What Criteria Determine If A Tax Is Nonpriority?

As I just stated, a priority tax debt is a debt on a tax in which the tax return was due less than three years prior to filing the bankruptcy papers and the tax was assessed or assessable less than 240 days prior to filing the bankruptcy papers. That means if you don’t wait long enough — three years plus a day after the tax return was due, and 241 days after the tax was assessed — to file the bankruptcy papers, then the tax is a priority tax. If, on the other hand, you did wait more than the three years after the tax return was due and you did wait more than 240 days after the tax was assessed, then the tax is nonpriority.

That doesn’t mean the tax is dischargeable. For it to be dischargeable, you also have to satisfy that two-year requirement, meaning you waited more than two years after you filed the return to file the bankruptcy papers. In most cases, if you file the return on time and satisfy the three-year rule, you will have satisfied the two-year rule.
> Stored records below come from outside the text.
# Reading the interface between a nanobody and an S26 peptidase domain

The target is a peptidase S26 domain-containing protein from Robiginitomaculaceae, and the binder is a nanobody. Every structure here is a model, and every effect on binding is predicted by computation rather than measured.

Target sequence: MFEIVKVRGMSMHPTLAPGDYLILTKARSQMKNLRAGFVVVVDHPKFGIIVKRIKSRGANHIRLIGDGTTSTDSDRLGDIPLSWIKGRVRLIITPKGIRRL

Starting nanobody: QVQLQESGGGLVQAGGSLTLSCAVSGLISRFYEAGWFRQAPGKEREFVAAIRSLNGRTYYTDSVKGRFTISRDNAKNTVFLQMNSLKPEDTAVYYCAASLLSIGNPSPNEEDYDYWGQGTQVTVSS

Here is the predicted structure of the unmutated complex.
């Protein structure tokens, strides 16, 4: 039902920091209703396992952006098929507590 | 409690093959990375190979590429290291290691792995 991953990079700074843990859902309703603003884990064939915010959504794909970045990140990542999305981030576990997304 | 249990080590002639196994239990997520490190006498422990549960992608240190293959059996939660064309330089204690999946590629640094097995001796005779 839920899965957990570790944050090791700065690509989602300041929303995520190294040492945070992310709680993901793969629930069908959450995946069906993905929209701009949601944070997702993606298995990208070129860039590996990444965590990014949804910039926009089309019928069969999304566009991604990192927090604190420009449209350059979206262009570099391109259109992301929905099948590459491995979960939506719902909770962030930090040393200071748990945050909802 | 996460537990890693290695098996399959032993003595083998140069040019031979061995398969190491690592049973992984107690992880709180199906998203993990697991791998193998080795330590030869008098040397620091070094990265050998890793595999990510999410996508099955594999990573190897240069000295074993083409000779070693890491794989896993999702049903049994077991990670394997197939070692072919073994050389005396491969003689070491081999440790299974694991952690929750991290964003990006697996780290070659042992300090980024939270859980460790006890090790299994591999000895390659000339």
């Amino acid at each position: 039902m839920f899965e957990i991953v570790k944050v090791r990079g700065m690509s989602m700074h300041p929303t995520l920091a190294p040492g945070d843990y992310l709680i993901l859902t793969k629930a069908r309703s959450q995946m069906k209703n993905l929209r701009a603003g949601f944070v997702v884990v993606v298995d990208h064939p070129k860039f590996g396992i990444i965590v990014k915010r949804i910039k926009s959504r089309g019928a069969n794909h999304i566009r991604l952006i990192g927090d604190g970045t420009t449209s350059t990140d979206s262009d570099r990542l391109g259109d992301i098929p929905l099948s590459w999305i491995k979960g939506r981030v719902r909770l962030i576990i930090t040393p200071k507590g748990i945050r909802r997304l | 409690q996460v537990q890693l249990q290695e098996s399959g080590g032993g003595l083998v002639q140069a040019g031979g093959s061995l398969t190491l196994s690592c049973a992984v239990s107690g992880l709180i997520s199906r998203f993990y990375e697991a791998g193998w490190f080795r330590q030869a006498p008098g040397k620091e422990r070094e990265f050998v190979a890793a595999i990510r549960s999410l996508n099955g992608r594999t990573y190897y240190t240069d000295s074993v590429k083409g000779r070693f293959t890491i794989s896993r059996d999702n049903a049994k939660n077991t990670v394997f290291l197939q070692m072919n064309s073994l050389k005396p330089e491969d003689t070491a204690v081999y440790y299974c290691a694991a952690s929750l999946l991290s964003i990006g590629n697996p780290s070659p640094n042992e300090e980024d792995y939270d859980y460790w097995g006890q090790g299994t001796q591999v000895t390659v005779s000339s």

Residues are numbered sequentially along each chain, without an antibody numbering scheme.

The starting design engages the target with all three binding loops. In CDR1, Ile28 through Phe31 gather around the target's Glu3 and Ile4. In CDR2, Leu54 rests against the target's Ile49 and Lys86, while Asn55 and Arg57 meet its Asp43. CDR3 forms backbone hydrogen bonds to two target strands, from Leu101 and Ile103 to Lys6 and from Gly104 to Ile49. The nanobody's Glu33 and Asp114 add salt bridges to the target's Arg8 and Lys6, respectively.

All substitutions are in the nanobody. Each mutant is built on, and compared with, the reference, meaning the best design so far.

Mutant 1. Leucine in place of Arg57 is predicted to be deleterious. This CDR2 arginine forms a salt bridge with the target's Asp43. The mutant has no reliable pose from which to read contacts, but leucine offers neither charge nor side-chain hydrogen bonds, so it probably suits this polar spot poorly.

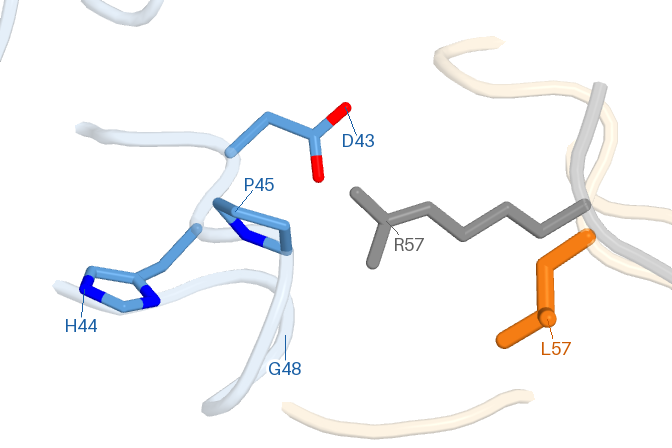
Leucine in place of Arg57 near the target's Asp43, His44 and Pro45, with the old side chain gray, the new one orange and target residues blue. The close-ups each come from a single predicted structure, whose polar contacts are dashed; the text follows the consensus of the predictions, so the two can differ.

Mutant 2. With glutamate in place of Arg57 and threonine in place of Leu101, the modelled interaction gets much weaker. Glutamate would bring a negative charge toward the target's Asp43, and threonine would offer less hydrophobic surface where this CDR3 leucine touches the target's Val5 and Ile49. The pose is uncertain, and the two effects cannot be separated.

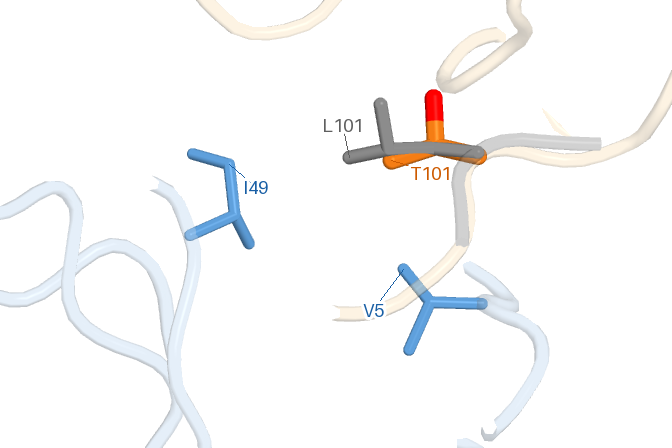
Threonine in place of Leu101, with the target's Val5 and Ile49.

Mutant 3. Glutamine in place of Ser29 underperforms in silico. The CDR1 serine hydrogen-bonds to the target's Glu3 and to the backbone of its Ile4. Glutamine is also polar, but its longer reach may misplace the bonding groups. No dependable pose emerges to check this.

Sometimes, however, people file their returns late, meaning they satisfy the three-year rule and the 240-day rule for dischargeability, but not the two-year rule for dischargeability. In that case, even though it’s a nonpriority tax debt, it’s not dischargeable. Again, you have to satisfy all three: the three-year, two-year, and 240-day rules for dischargeability.

To summarize, a nonpriority tax debt is one that you’ve waited long enough after the date the return was due and long enough after the tax was assessed to file the bankruptcy papers. That makes the tax debt nonpriority.